Perhaps it suits. Already we have an Entertainment Centre that feels like a giant characterless basement. And ‘Trenance’, a unique sprawling former Bonython homestead in the Bugle Ranges near Mount Barker, used to hold classical concerts in its extraordinary 240 square meter nuclear bomb shelter.

Except no, this idea is unedifying. A bunker mentality is not for this City of Light. Here is a chance for Australian architects to flex their muscles and create something memorable not another office building, commercial tower or hotel, but a civic building worth celebrating.

Many will lament how the State Government rejected a proposal from the ASO Board in 2011 to commission international architect Frank Gehry to design a concert hall for Adelaide – he created Los Angeles’ stunning Walt Disney Concert Hall with a gleaming skin of curvy metal. A building like that would instantly become one of Adelaide’s foremost cultural destinations.

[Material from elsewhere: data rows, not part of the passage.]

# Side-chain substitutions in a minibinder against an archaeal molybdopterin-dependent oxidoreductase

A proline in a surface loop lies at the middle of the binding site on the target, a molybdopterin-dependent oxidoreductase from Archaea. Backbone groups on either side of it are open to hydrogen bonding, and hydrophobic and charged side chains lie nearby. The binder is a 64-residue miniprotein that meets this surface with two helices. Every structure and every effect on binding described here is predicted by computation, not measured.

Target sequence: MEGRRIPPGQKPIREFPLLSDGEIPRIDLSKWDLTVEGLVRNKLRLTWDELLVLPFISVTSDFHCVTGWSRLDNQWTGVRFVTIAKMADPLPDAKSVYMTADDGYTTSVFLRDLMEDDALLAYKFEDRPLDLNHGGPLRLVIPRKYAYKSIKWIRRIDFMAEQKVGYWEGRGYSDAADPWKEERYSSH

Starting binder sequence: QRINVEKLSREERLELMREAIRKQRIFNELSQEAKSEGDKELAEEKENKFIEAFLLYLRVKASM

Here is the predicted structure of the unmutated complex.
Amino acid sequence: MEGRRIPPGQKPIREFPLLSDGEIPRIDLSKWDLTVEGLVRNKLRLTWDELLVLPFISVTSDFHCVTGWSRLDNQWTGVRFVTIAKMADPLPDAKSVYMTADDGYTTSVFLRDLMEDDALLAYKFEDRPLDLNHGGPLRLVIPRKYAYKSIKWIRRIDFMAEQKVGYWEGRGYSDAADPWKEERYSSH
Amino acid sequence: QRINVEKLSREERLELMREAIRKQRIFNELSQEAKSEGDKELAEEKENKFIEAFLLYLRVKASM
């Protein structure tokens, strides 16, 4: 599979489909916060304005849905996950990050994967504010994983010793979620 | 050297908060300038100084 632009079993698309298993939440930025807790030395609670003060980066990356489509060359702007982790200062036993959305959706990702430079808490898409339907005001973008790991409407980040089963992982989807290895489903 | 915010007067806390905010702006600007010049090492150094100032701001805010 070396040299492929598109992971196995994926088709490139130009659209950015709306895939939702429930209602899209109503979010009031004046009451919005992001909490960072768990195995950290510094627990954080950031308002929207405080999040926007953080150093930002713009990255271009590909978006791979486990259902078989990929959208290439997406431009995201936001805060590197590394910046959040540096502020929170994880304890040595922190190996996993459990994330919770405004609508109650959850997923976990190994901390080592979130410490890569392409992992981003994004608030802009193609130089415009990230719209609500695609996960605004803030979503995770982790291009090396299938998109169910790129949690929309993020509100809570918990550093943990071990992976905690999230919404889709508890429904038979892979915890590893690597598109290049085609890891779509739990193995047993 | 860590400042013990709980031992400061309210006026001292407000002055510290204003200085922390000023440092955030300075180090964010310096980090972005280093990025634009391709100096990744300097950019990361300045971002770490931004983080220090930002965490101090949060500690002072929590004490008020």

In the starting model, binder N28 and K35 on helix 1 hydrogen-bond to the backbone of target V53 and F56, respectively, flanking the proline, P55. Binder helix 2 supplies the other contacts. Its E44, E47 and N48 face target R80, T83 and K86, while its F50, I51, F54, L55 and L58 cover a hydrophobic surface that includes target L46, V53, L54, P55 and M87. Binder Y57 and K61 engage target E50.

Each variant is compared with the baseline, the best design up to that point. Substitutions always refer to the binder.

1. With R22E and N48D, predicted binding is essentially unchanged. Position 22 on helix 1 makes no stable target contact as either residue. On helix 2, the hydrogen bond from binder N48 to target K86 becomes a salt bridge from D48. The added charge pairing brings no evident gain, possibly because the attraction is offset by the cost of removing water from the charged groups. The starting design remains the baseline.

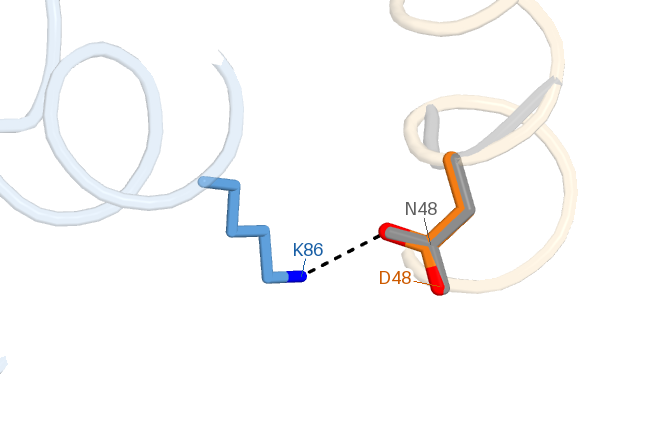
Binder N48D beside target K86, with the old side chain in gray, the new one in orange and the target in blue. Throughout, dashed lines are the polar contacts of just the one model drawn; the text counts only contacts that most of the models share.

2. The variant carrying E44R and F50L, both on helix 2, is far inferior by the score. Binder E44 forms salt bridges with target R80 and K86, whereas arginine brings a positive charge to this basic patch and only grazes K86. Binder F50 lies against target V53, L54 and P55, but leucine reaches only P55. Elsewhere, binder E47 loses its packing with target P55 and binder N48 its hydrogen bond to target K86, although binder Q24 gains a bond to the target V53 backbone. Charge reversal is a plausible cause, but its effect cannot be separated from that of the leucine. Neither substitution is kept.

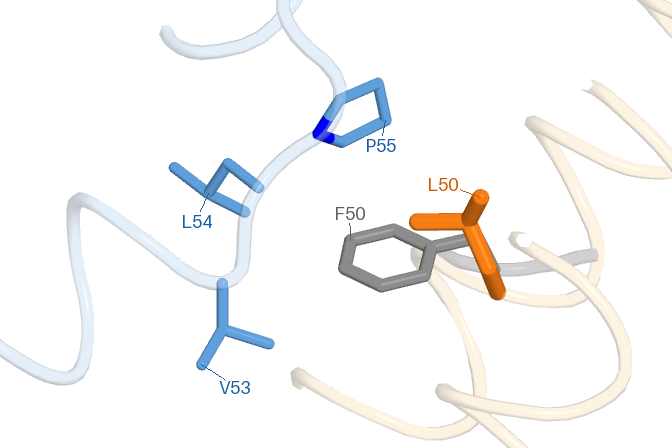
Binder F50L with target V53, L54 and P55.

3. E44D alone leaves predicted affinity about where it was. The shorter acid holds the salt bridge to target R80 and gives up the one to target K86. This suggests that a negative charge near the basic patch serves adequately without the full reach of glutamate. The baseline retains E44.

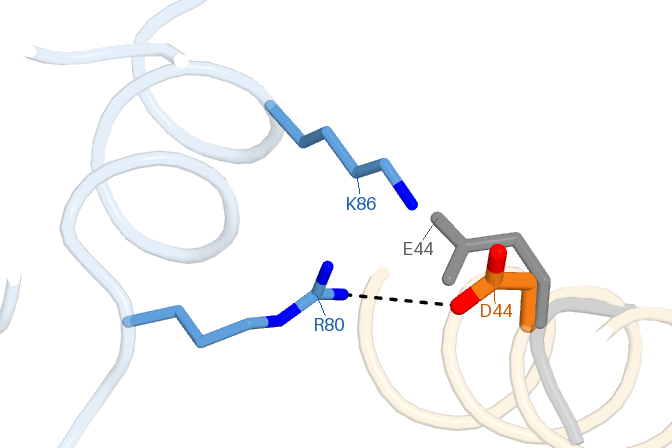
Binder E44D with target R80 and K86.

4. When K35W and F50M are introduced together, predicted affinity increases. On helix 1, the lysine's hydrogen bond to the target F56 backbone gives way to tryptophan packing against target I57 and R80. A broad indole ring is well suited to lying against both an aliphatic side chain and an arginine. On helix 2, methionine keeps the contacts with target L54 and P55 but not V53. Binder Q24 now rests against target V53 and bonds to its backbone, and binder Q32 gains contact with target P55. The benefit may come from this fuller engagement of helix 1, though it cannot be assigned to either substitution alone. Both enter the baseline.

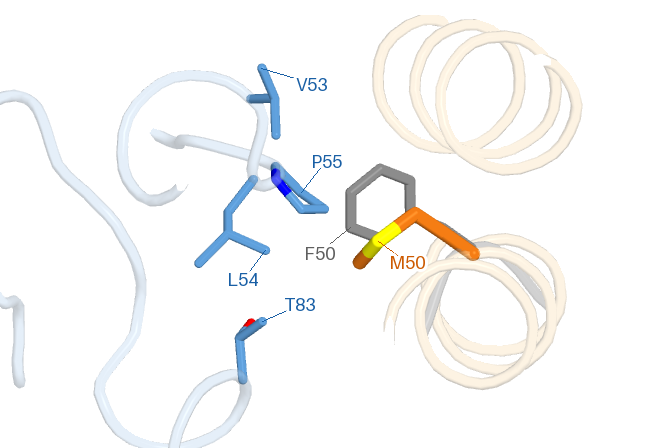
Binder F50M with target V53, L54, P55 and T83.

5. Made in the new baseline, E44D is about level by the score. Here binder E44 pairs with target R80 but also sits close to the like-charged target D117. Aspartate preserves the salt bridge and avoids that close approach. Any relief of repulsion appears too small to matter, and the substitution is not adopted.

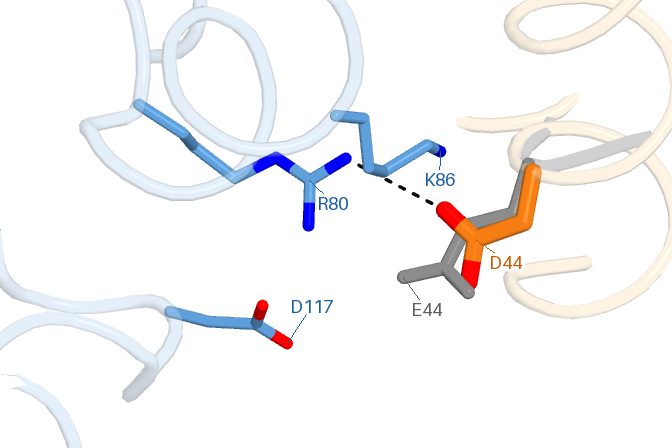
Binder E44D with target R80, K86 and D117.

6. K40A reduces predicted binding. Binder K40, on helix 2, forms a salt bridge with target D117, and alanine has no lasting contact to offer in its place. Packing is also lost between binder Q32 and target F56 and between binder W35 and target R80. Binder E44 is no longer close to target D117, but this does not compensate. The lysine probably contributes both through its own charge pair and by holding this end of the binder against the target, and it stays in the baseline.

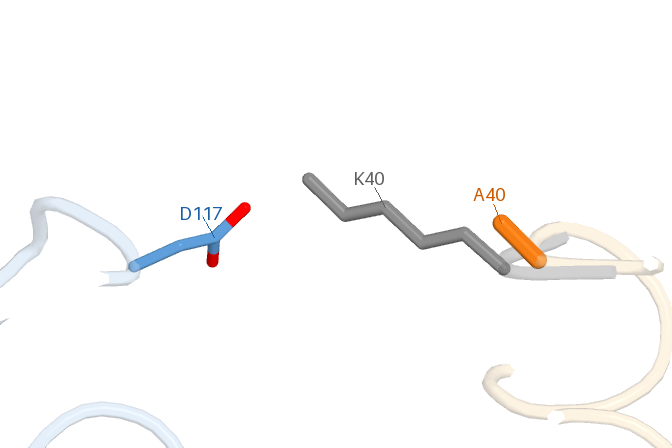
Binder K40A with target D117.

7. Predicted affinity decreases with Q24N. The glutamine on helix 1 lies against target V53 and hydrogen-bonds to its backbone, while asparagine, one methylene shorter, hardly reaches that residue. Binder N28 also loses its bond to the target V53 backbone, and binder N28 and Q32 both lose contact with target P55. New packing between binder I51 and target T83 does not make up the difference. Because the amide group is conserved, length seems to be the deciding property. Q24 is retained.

Another wow building that could raise our sights is Reykjavik’s ultra-modern Harpa Concert Hall, home of the Iceland Symphony Orchestra. Or there’s the incredible arch-shaped Auditorio de Tenerife in the Canary Islands, and Beijing’s recently finished titanium and glass covered ‘Giant Egg’, the National Centre for the Performing Arts. Like the Sydney Opera House, all these buildings make statements about their respective cities and give visibility to their musical culture. A hole in the ground does not.

Classical music being sent underground – yes, it has a certain ring to it. The darkest moments of a Mahler symphony might feel at home down there in the cavernous old RAH. It might also be the perfect venue for Orpheus in the Underworld, or perhaps Bernard Herrmann’s filmscore for Journey to the Centre of the Earth. But let’s just imagine that wonderful moment in Haydn’s Creation when the choir cry out ‘Let there be light!’ and the orchestra lets forth with a blazing C major chord. It would not be the same.